* TASK INSTRUCTIONS
Write out again only the lines that run from the start of the entries to the line containing "Co-folded model of", both included.

* RECORDS FOR THE EXERCISE
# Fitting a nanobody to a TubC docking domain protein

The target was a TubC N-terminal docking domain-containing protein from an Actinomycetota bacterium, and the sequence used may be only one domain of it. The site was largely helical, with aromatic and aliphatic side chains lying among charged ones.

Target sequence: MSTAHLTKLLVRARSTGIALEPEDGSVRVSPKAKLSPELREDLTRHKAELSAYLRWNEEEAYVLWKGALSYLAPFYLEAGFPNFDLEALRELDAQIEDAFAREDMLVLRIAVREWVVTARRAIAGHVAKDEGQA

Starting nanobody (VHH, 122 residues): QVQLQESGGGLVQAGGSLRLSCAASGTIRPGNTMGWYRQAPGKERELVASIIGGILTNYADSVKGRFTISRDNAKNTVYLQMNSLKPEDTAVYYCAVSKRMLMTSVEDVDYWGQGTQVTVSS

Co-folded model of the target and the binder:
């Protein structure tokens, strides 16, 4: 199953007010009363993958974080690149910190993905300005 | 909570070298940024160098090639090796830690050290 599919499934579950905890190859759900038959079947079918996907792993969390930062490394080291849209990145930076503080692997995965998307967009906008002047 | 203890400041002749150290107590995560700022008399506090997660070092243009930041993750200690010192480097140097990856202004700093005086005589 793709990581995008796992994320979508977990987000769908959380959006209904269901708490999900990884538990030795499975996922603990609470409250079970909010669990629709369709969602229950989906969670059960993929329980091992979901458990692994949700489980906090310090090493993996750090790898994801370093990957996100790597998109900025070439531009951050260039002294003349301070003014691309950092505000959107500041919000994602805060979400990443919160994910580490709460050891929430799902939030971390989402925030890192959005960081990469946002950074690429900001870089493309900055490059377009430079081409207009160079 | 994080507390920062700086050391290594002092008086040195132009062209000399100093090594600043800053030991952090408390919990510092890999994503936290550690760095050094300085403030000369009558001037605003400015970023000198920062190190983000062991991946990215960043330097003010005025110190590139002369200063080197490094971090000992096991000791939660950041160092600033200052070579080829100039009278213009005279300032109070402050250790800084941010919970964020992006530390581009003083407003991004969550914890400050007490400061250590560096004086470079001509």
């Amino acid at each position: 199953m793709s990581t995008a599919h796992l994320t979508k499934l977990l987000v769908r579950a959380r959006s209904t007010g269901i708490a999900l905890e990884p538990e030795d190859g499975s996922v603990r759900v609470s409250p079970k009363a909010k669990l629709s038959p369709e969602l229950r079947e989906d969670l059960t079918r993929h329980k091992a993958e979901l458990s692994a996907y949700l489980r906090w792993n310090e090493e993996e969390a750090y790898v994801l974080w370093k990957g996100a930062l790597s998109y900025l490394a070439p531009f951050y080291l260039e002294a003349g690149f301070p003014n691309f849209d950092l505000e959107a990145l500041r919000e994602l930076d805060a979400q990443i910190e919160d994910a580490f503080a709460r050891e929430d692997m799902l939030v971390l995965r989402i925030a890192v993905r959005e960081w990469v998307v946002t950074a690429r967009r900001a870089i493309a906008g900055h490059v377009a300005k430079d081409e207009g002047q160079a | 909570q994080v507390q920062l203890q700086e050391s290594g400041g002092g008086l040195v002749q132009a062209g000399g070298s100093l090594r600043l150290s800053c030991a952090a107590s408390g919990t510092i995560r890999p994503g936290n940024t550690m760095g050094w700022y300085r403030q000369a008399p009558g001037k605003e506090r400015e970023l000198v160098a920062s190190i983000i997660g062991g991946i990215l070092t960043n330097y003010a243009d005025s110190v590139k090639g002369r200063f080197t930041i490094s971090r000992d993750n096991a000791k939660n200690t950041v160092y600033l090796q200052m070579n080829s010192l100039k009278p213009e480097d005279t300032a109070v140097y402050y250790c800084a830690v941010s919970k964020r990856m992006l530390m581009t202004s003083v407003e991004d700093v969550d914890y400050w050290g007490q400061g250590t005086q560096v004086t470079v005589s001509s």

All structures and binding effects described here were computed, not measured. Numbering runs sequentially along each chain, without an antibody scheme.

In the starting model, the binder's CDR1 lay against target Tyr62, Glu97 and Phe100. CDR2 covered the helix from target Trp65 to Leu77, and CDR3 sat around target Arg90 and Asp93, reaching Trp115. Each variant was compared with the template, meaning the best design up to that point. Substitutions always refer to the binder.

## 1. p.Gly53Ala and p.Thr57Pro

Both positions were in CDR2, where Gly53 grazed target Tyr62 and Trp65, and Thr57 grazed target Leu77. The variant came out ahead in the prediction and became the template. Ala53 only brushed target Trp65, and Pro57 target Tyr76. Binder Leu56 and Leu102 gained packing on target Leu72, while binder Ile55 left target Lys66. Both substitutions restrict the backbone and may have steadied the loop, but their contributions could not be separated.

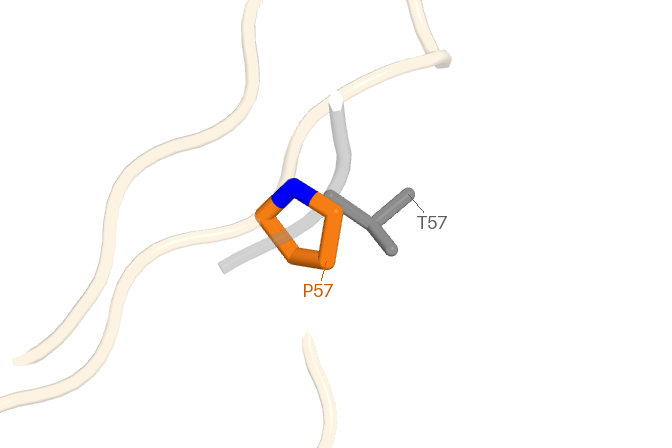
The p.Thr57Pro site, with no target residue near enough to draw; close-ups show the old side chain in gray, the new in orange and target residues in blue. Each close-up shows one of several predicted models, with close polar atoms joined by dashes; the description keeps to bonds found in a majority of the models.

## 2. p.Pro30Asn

* ANSWER AREA
# Fitting a nanobody to a TubC docking domain protein

The target was a TubC N-terminal docking domain-containing protein from an Actinomycetota bacterium, and the sequence used may be only one domain of it. The site was largely helical, with aromatic and aliphatic side chains lying among charged ones.

Target sequence: MSTAHLTKLLVRARSTGIALEPEDGSVRVSPKAKLSPELREDLTRHKAELSAYLRWNEEEAYVLWKGALSYLAPFYLEAGFPNFDLEALRELDAQIEDAFAREDMLVLRIAVREWVVTARRAIAGHVAKDEGQA

Starting nanobody (VHH, 122 residues): QVQLQESGGGLVQAGGSLRLSCAASGTIRPGNTMGWYRQAPGKERELVASIIGGILTNYADSVKGRFTISRDNAKNTVYLQMNSLKPEDTAVYYCAVSKRMLMTSVEDVDYWGQGTQVTVSS

Co-folded model of the target and the binder:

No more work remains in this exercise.